Since the collapse of the Soviet Union, birthrates and male life expectancy have suffered sharp declines. The effects are particularly visible in rural areas, where populations have been dying off or moving to towns and cities.

I’m afraid the BBC correspondent is confusing himself and his readers. He’s mixing up the decline of the Russian countryside, which has its roots in Stalin’s collectivization, and the nationwide decline in births per capita, which is mostly an urban problem. To begin with, villages in Central Russia, the area the most negatively affected by Moscow’s economic policies, started to bleed manpower as early the 1960s, perhaps even in the 1950s, when ethnic Russian city-dwellers were still procreating at a healthy rate. Already in the 1970s, an influential group of Soviet writers called derevenschiki (“village-life writers”) — most of them deeply conservative, blood-and-soil minds, two or three remarkably talented — bemoaned the decay of the Russian countryside in their prose. (Or was it posthumous existence they pictured?)

In two words, the Russian peasantry as an ancient social group was weakened during and after the Civil War through food requisitions and repression, and destroyed during the 1930s through the Collectivization. Millions of peasants had to move to the cities — Moscow was rabidly industrializing the country; millions were sent to exile and the Gulag or got their nine grams of lead straight away; those who stayed, forced to join kolkhozes, became second-class citizens. They were no longer allowed to move or even freely travel to cities; they were paid in kind, not roubles; they were not entitled to old-age pensions. When Khruschev abolished these restrictions (introducing new ones), life became more tolerable for the peasant, but mass exodus was inevitable.

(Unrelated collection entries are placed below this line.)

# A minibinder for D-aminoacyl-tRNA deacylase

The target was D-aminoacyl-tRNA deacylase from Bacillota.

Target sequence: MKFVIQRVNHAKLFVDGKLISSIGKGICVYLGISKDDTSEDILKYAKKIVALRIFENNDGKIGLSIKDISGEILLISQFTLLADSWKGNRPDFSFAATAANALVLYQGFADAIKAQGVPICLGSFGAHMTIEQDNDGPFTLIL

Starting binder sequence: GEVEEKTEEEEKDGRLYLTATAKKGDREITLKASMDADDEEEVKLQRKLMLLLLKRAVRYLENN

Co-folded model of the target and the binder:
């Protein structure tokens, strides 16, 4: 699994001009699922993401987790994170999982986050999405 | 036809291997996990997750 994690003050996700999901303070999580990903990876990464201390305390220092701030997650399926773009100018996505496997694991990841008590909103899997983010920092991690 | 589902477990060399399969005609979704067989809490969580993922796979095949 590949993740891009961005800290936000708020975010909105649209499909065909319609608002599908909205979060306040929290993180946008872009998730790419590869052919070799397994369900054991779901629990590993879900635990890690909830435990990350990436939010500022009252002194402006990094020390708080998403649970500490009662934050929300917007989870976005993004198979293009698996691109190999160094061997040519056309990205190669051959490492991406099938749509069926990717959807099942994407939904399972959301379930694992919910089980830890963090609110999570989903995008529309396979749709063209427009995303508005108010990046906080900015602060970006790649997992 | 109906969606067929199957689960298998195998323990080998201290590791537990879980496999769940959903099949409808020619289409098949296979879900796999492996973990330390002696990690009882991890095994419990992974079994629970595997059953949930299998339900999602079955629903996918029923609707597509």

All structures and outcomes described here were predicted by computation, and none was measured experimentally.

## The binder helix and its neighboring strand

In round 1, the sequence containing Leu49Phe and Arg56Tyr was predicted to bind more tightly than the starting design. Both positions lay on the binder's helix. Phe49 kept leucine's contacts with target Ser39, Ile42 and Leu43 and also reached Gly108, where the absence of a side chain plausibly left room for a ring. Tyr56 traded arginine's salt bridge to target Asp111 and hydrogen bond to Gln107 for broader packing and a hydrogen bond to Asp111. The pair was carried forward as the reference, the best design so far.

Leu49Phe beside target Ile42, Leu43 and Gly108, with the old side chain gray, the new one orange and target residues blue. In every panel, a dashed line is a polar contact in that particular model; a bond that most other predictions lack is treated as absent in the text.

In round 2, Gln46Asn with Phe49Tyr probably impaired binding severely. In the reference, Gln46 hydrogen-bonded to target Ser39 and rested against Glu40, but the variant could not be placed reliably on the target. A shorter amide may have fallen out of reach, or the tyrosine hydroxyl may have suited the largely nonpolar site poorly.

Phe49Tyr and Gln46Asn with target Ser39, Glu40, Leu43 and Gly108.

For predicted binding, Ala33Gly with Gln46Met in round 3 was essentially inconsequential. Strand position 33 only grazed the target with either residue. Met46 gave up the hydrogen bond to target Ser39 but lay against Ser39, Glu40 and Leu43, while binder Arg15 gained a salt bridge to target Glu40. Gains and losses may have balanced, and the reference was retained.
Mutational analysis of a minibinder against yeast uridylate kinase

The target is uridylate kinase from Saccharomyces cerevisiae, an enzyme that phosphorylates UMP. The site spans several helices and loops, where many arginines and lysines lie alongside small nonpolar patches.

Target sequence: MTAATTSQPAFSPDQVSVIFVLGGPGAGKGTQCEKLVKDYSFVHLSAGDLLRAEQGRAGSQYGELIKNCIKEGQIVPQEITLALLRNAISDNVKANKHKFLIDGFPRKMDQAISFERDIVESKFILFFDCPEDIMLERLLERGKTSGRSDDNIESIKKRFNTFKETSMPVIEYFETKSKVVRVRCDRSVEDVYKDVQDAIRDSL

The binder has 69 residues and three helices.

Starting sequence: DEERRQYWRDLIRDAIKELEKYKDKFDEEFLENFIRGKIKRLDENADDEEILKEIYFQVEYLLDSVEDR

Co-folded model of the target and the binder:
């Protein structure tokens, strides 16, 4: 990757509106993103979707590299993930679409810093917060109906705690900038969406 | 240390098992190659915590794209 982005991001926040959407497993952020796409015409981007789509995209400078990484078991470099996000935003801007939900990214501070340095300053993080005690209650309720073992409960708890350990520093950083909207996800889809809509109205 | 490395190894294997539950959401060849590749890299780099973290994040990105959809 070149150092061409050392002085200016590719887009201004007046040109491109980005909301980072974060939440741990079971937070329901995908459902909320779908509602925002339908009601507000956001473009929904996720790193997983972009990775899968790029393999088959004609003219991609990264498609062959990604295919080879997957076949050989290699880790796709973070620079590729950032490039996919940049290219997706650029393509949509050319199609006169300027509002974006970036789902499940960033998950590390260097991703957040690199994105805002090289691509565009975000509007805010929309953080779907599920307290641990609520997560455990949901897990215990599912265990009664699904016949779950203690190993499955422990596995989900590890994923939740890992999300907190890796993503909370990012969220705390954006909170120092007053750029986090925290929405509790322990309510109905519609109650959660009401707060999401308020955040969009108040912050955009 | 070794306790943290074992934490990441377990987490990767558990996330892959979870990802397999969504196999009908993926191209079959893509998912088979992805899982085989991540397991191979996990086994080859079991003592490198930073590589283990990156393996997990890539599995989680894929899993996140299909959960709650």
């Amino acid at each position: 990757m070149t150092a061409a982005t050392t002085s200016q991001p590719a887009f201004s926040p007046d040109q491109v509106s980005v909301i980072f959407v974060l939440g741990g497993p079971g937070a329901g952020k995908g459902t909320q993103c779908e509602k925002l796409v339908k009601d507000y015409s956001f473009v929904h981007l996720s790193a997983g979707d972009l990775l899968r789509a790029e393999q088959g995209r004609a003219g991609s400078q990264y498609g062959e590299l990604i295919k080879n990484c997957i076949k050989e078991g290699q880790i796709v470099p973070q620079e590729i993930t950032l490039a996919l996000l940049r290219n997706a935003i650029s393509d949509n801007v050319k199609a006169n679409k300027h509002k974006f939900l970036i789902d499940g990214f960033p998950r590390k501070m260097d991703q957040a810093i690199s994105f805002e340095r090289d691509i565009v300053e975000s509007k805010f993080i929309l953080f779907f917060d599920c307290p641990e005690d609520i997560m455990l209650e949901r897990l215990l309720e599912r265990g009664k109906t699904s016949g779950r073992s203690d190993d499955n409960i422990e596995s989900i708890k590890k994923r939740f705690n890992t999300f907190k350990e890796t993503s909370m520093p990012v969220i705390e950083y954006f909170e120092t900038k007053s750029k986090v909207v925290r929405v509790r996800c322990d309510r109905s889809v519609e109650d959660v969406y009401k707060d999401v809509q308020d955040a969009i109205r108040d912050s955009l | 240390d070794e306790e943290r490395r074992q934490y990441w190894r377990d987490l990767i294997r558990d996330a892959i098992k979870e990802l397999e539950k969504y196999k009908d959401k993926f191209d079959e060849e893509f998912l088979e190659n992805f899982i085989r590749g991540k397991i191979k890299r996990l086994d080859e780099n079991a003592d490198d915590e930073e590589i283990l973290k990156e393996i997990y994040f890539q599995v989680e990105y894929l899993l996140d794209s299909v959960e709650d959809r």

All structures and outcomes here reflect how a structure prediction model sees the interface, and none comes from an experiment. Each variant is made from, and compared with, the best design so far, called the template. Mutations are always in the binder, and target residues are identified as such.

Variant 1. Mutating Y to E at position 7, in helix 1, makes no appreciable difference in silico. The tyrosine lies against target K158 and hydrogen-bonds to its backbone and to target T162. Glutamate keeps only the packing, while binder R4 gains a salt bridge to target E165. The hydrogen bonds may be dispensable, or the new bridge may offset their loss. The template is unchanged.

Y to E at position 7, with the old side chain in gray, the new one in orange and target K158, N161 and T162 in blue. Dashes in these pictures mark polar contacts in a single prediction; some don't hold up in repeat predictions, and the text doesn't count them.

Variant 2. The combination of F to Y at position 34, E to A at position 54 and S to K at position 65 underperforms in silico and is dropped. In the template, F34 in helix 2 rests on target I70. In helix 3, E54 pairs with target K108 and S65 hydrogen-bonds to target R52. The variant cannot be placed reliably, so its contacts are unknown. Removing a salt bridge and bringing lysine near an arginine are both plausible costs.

Let us look at this from a resource allocation angle. Someone had to pay for Russia’s industrialization: to undertake massive investment, central planners had to cut consumption, and export as much as possible. Consumption could not be reduced uniformly for all groups; the peasantry, reduced to serfdom, was to subsist on the most meagre ration. After WWII, the communist empire required investment in the military-industrial complex as well as the economies of backward Central Asian republics and some of the European satellites. Again, the Russian peasantry had to tighten its belts. Later, Khruschev and Brezhnev turned their august sights to the agriculture’s sad predicament and attempted, in the best Soviet style, to remedy it by massive investment into huge farms and food processing plants. A classical waste of resources.

That’s how Stalin’s macroeconomic policies, the Soviet Union’s imperial overstretch and Moscow’s wise investment decisions helped bring down rural Russia. But capitalism, under certain conditions, has a tremendous power to reallocate resources so as to maximize the efficiency of their use. The author, one of whose leitmotifs is “capitalism destroyed Russia,” neglects to mention that capitalism brought about a reverse trend: well-off Muscovites buying and rebuilding houses in both close and remote villages.